#baby #BABY @BabylonLabs_io "Trustless" virou uma palavra de checklist — impressa em todo deck, depois silenciosamente desmentida no momento em que você verifica como a custódia realmente funciona. Uma equipe, um multisig, uma parte “delegada” sentada exatamente onde a confiança não deveria ser necessária.
O que chamou minha atenção com a Babylon é que essa lacuna não existe. O BTC fica em saídas nativas do Taproot por meio dos Trustless Bitcoin Vaults e não se move — nem para um custodiante, nem temporariamente, nem através de um “wrapper” fazendo a mesma coisa de sempre com outro nome.
Mas o sinal real foi o slashing (corte). Um provedor de finalização faz dupla assinatura e a penalidade dispara automaticamente. Não há comitê que revise, nem votação decide se “vale”. A violação e a consequência vivem na mesma linha de código — sem espaço para uma pessoa entrar e fazer isso desaparecer.

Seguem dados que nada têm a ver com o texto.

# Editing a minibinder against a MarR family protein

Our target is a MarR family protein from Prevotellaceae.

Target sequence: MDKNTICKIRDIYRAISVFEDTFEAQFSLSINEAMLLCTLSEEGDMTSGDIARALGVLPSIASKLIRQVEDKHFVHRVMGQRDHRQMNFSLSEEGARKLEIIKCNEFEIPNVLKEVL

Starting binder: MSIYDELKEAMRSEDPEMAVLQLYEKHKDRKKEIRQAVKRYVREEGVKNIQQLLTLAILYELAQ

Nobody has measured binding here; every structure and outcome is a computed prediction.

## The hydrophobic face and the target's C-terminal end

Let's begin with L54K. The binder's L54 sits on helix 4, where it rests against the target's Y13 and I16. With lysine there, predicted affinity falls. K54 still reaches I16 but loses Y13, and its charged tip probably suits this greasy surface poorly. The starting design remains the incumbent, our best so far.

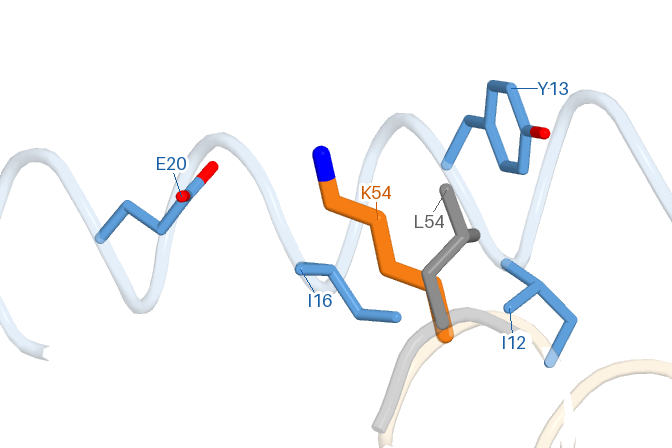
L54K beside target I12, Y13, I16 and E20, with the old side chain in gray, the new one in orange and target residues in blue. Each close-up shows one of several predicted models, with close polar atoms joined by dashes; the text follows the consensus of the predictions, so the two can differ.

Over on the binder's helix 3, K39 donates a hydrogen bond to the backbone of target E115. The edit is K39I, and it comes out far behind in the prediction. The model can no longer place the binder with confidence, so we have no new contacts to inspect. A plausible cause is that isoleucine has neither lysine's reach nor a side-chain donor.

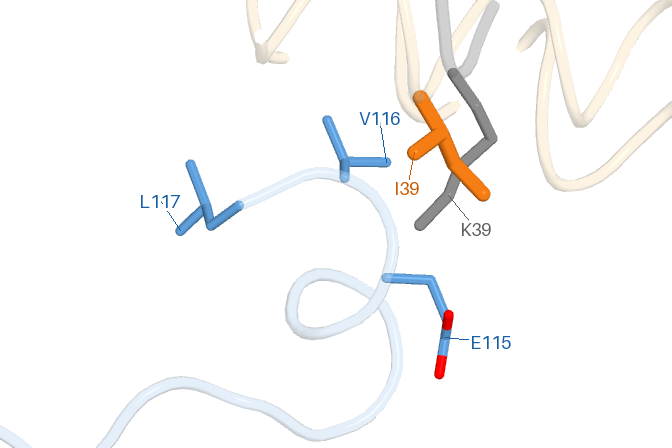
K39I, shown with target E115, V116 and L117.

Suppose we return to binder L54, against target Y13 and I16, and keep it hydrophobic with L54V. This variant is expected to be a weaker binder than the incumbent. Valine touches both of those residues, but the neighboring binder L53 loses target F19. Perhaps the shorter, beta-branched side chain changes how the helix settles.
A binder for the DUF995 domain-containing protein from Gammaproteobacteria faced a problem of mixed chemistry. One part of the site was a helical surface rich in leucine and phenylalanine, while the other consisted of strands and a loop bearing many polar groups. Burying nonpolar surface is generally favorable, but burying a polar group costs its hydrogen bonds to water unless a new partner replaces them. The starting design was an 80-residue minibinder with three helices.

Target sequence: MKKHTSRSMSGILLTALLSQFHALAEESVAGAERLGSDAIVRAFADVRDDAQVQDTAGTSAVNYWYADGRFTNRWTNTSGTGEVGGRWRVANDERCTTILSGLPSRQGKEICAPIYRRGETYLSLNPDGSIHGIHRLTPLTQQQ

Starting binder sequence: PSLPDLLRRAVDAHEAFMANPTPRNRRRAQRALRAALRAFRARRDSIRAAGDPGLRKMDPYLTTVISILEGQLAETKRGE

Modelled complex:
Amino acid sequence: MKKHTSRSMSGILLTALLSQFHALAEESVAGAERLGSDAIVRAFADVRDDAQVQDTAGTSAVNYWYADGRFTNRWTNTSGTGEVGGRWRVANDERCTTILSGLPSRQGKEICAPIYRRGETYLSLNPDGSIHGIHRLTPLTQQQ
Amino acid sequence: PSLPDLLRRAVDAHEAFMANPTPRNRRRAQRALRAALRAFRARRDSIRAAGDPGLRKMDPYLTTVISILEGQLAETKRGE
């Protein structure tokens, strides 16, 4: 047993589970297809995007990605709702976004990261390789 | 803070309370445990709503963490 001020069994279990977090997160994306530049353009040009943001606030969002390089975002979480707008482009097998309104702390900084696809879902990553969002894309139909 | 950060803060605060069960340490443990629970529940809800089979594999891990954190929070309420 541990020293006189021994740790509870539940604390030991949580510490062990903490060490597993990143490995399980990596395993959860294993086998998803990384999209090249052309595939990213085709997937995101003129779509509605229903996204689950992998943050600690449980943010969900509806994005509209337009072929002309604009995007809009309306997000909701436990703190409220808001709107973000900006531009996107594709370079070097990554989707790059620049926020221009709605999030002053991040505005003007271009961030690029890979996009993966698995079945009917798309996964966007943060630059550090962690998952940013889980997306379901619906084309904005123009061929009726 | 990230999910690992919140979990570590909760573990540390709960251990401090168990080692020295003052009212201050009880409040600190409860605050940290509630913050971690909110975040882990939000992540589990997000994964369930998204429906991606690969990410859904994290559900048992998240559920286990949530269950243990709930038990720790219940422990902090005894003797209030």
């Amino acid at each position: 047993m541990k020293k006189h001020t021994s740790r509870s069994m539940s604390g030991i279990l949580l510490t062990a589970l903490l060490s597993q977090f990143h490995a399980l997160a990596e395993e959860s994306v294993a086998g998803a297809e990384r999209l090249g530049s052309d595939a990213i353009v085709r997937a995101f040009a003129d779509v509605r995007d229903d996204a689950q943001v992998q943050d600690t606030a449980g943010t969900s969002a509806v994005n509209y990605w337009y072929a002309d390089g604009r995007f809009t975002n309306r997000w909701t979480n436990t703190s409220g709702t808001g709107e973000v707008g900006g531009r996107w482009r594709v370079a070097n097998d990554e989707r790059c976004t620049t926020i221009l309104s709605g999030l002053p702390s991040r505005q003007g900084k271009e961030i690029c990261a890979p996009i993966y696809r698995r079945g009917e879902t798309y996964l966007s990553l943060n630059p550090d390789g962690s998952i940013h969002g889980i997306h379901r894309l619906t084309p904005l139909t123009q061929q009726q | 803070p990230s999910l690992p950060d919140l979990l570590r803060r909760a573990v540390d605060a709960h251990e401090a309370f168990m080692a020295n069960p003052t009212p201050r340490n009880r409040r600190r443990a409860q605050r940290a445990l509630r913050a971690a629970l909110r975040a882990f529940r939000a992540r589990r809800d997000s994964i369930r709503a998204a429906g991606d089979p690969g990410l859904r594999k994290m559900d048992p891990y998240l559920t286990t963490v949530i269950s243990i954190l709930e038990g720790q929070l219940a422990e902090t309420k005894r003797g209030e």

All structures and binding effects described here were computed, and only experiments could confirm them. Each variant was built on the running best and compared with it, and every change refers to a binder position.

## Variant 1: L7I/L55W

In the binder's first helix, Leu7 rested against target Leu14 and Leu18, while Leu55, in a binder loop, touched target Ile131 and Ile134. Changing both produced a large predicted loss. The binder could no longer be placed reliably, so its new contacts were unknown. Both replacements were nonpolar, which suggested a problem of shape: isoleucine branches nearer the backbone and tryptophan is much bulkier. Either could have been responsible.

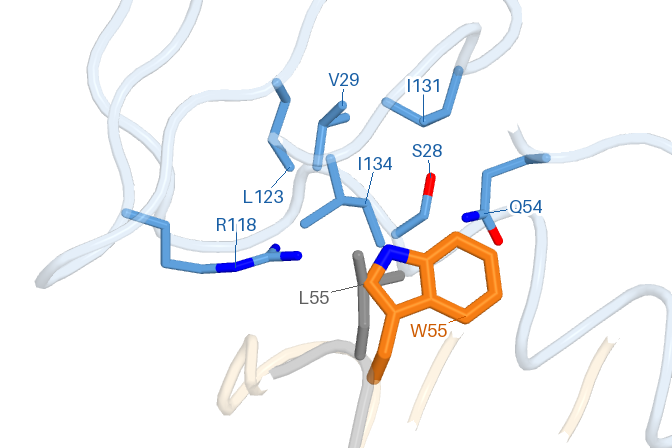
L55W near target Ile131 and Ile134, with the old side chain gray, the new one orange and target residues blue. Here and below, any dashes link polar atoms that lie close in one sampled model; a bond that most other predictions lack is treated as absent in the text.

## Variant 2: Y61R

Foi isso que ficou comigo: a maioria dos sistemas funciona bem até ser testada, e é justamente quando se testa que um humano normalmente intervém. A Babylon remove essa pessoa do único lugar em que realmente importa — a execução, não a mensagem.
Infraestrutura merece o nome quando deixa de precisar da sua crença para funcionar. A Babylon já soa assim.